= Items from a data source =
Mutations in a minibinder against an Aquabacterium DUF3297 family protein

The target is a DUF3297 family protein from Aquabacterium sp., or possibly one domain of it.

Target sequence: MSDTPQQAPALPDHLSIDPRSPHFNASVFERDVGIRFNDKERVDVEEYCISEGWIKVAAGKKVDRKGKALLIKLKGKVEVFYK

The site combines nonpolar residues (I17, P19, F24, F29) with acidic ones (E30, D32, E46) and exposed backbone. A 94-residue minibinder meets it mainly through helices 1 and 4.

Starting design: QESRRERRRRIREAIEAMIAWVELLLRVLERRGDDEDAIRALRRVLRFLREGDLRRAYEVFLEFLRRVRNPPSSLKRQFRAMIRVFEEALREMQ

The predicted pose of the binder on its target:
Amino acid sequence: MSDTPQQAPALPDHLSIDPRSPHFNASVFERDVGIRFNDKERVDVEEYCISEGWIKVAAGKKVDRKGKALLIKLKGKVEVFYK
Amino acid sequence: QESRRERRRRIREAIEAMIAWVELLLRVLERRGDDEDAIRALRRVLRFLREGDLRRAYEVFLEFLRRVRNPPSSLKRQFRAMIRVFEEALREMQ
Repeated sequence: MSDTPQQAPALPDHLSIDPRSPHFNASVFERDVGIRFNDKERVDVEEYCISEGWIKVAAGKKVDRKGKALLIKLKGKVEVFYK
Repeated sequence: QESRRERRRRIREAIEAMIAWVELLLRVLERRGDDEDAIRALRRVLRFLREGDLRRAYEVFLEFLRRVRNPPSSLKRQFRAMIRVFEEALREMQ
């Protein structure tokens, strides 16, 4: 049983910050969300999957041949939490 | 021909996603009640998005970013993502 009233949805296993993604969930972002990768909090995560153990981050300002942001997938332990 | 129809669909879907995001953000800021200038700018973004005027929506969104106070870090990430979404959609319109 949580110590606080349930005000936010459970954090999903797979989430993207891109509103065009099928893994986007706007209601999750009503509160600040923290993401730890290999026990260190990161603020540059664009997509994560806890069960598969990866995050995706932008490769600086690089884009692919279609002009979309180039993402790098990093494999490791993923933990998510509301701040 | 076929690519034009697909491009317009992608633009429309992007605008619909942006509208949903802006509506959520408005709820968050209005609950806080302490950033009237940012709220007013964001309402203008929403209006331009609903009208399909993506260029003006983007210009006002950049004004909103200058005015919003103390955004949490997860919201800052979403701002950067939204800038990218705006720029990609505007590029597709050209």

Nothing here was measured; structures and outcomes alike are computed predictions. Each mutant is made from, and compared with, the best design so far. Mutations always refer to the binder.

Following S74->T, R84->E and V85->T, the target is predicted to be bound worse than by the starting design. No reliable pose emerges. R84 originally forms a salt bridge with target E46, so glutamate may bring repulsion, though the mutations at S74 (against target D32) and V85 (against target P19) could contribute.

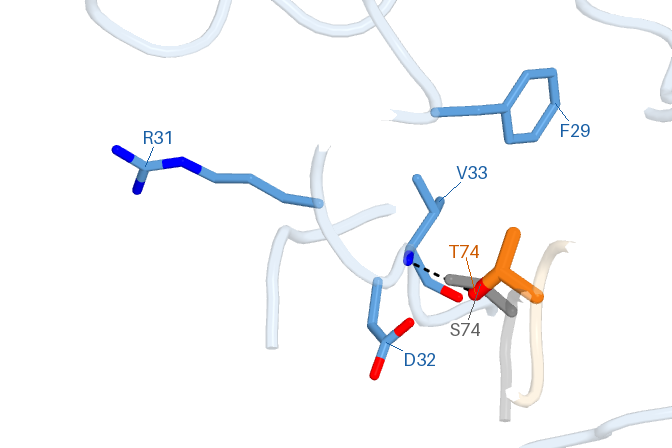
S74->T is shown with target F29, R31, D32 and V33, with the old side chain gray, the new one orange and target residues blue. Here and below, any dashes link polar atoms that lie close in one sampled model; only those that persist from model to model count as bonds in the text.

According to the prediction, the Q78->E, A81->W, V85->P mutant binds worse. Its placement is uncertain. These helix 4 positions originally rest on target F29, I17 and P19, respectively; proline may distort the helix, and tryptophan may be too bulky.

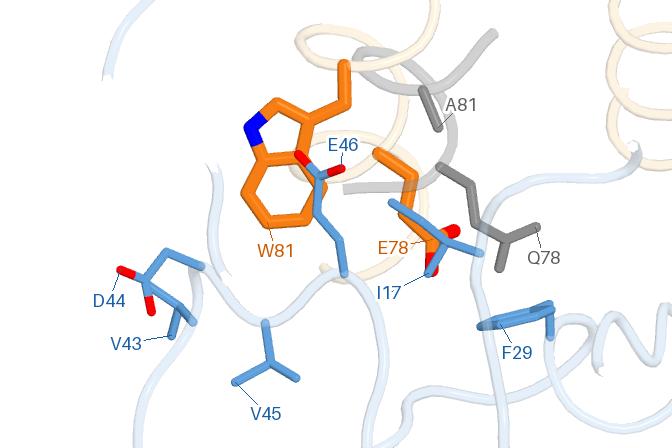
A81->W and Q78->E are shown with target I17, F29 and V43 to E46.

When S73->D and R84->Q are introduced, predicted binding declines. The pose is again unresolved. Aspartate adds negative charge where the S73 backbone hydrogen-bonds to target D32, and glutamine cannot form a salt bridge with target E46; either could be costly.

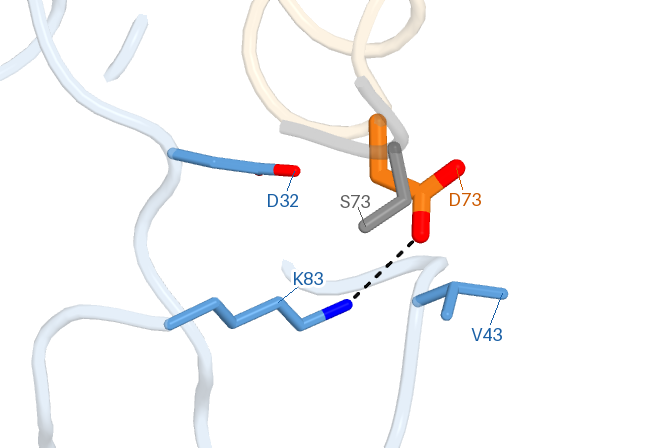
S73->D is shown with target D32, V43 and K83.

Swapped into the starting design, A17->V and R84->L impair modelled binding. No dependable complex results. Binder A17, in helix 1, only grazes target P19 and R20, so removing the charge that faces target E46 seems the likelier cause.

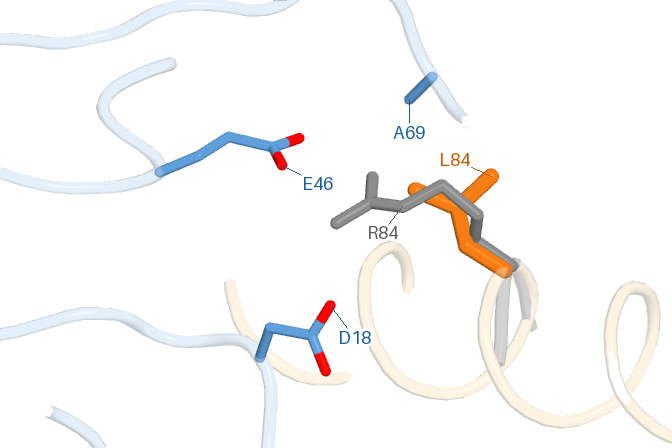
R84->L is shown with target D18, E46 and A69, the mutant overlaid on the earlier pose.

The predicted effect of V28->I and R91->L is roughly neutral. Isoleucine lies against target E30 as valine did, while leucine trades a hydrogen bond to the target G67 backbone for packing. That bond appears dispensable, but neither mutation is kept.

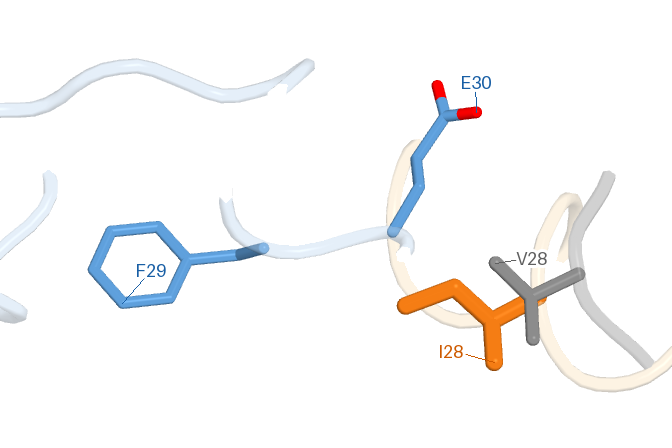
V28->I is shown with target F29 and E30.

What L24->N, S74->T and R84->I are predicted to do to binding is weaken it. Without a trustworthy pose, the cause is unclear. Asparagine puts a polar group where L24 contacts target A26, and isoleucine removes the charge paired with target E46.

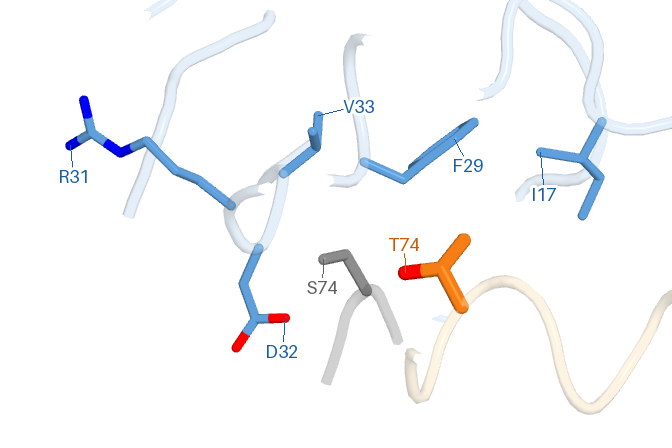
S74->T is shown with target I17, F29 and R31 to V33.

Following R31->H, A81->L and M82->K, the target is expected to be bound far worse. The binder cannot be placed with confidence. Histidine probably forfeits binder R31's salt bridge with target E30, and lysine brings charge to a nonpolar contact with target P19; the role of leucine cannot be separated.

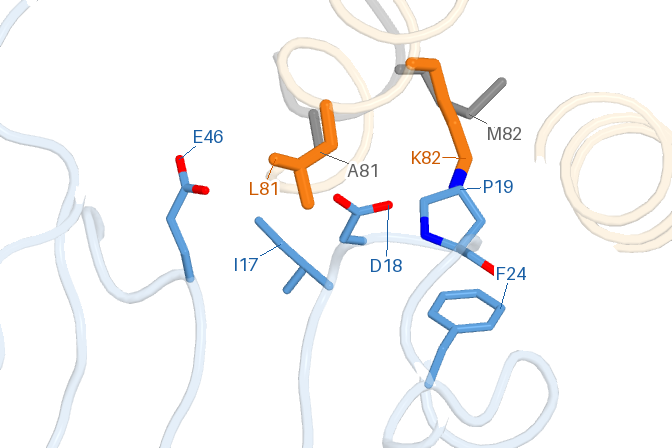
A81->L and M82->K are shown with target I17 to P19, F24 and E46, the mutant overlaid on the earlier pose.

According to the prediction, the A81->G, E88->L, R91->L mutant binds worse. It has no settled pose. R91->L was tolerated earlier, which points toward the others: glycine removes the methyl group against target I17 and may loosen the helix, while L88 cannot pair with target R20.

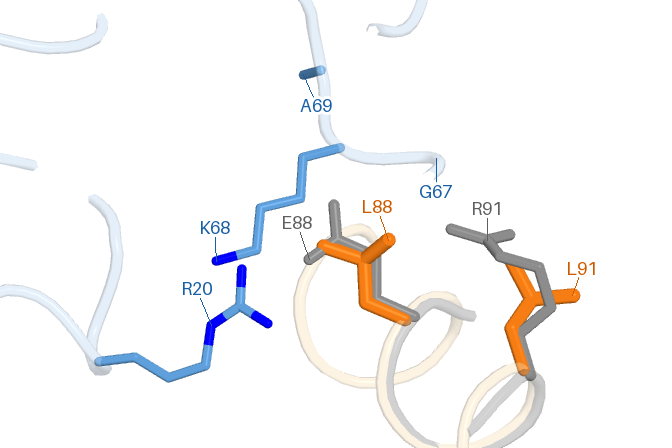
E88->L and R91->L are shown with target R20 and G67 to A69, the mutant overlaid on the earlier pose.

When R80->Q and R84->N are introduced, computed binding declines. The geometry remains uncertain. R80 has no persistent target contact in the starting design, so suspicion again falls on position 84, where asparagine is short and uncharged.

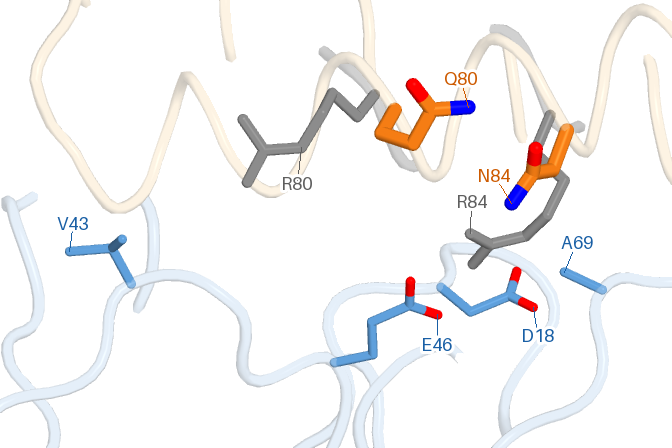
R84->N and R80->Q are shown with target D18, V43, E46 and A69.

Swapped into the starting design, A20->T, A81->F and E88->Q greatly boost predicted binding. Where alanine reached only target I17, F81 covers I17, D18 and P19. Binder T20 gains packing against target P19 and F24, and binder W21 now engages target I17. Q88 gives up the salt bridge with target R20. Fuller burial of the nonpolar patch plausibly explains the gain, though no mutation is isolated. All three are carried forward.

= Work request =
The expected output is every entry above, character for character, with no pictures.

= Result of this task =
Mutations in a minibinder against an Aquabacterium DUF3297 family protein

The target is a DUF3297 family protein from Aquabacterium sp., or possibly one domain of it.

Target sequence: MSDTPQQAPALPDHLSIDPRSPHFNASVFERDVGIRFNDKERVDVEEYCISEGWIKVAAGKKVDRKGKALLIKLKGKVEVFYK

The site combines nonpolar residues (I17, P19, F24, F29) with acidic ones (E30, D32, E46) and exposed backbone. A 94-residue minibinder meets it mainly through helices 1 and 4.

Starting design: QESRRERRRRIREAIEAMIAWVELLLRVLERRGDDEDAIRALRRVLRFLREGDLRRAYEVFLEFLRRVRNPPSSLKRQFRAMIRVFEEALREMQ

The predicted pose of the binder on its target:
Amino acid sequence: MSDTPQQAPALPDHLSIDPRSPHFNASVFERDVGIRFNDKERVDVEEYCISEGWIKVAAGKKVDRKGKALLIKLKGKVEVFYK
Amino acid sequence: QESRRERRRRIREAIEAMIAWVELLLRVLERRGDDEDAIRALRRVLRFLREGDLRRAYEVFLEFLRRVRNPPSSLKRQFRAMIRVFEEALREMQ
Repeated sequence: MSDTPQQAPALPDHLSIDPRSPHFNASVFERDVGIRFNDKERVDVEEYCISEGWIKVAAGKKVDRKGKALLIKLKGKVEVFYK
Repeated sequence: QESRRERRRRIREAIEAMIAWVELLLRVLERRGDDEDAIRALRRVLRFLREGDLRRAYEVFLEFLRRVRNPPSSLKRQFRAMIRVFEEALREMQ
């Protein structure tokens, strides 16, 4: 049983910050969300999957041949939490 | 021909996603009640998005970013993502 009233949805296993993604969930972002990768909090995560153990981050300002942001997938332990 | 129809669909879907995001953000800021200038700018973004005027929506969104106070870090990430979404959609319109 949580110590606080349930005000936010459970954090999903797979989430993207891109509103065009099928893994986007706007209601999750009503509160600040923290993401730890290999026990260190990161603020540059664009997509994560806890069960598969990866995050995706932008490769600086690089884009692919279609002009979309180039993402790098990093494999490791993923933990998510509301701040 | 076929690519034009697909491009317009992608633009429309992007605008619909942006509208949903802006509506959520408005709820968050209005609950806080302490950033009237940012709220007013964001309402203008929403209006331009609903009208399909993506260029003006983007210009006002950049004004909103200058005015919003103390955004949490997860919201800052979403701002950067939204800038990218705006720029990609505007590029597709050209």

Nothing here was measured; structures and outcomes alike are computed predictions. Each mutant is made from, and compared with, the best design so far. Mutations always refer to the binder.

Following S74->T, R84->E and V85->T, the target is predicted to be bound worse than by the starting design. No reliable pose emerges. R84 originally forms a salt bridge with target E46, so glutamate may bring repulsion, though the mutations at S74 (against target D32) and V85 (against target P19) could contribute.

S74->T is shown with target F29, R31, D32 and V33, with the old side chain gray, the new one orange and target residues blue. Here and below, any dashes link polar atoms that lie close in one sampled model; only those that persist from model to model count as bonds in the text.

According to the prediction, the Q78->E, A81->W, V85->P mutant binds worse. Its placement is uncertain. These helix 4 positions originally rest on target F29, I17 and P19, respectively; proline may distort the helix, and tryptophan may be too bulky.

A81->W and Q78->E are shown with target I17, F29 and V43 to E46.

When S73->D and R84->Q are introduced, predicted binding declines. The pose is again unresolved. Aspartate adds negative charge where the S73 backbone hydrogen-bonds to target D32, and glutamine cannot form a salt bridge with target E46; either could be costly.

S73->D is shown with target D32, V43 and K83.

Swapped into the starting design, A17->V and R84->L impair modelled binding. No dependable complex results. Binder A17, in helix 1, only grazes target P19 and R20, so removing the charge that faces target E46 seems the likelier cause.

R84->L is shown with target D18, E46 and A69, the mutant overlaid on the earlier pose.

The predicted effect of V28->I and R91->L is roughly neutral. Isoleucine lies against target E30 as valine did, while leucine trades a hydrogen bond to the target G67 backbone for packing. That bond appears dispensable, but neither mutation is kept.

V28->I is shown with target F29 and E30.

What L24->N, S74->T and R84->I are predicted to do to binding is weaken it. Without a trustworthy pose, the cause is unclear. Asparagine puts a polar group where L24 contacts target A26, and isoleucine removes the charge paired with target E46.

S74->T is shown with target I17, F29 and R31 to V33.

Following R31->H, A81->L and M82->K, the target is expected to be bound far worse. The binder cannot be placed with confidence. Histidine probably forfeits binder R31's salt bridge with target E30, and lysine brings charge to a nonpolar contact with target P19; the role of leucine cannot be separated.

A81->L and M82->K are shown with target I17 to P19, F24 and E46, the mutant overlaid on the earlier pose.

According to the prediction, the A81->G, E88->L, R91->L mutant binds worse. It has no settled pose. R91->L was tolerated earlier, which points toward the others: glycine removes the methyl group against target I17 and may loosen the helix, while L88 cannot pair with target R20.

E88->L and R91->L are shown with target R20 and G67 to A69, the mutant overlaid on the earlier pose.

When R80->Q and R84->N are introduced, computed binding declines. The geometry remains uncertain. R80 has no persistent target contact in the starting design, so suspicion again falls on position 84, where asparagine is short and uncharged.

R84->N and R80->Q are shown with target D18, V43, E46 and A69.

Swapped into the starting design, A20->T, A81->F and E88->Q greatly boost predicted binding. Where alanine reached only target I17, F81 covers I17, D18 and P19. Binder T20 gains packing against target P19 and F24, and binder W21 now engages target I17. Q88 gives up the salt bridge with target R20. Fuller burial of the nonpolar patch plausibly explains the gain, though no mutation is isolated. All three are carried forward.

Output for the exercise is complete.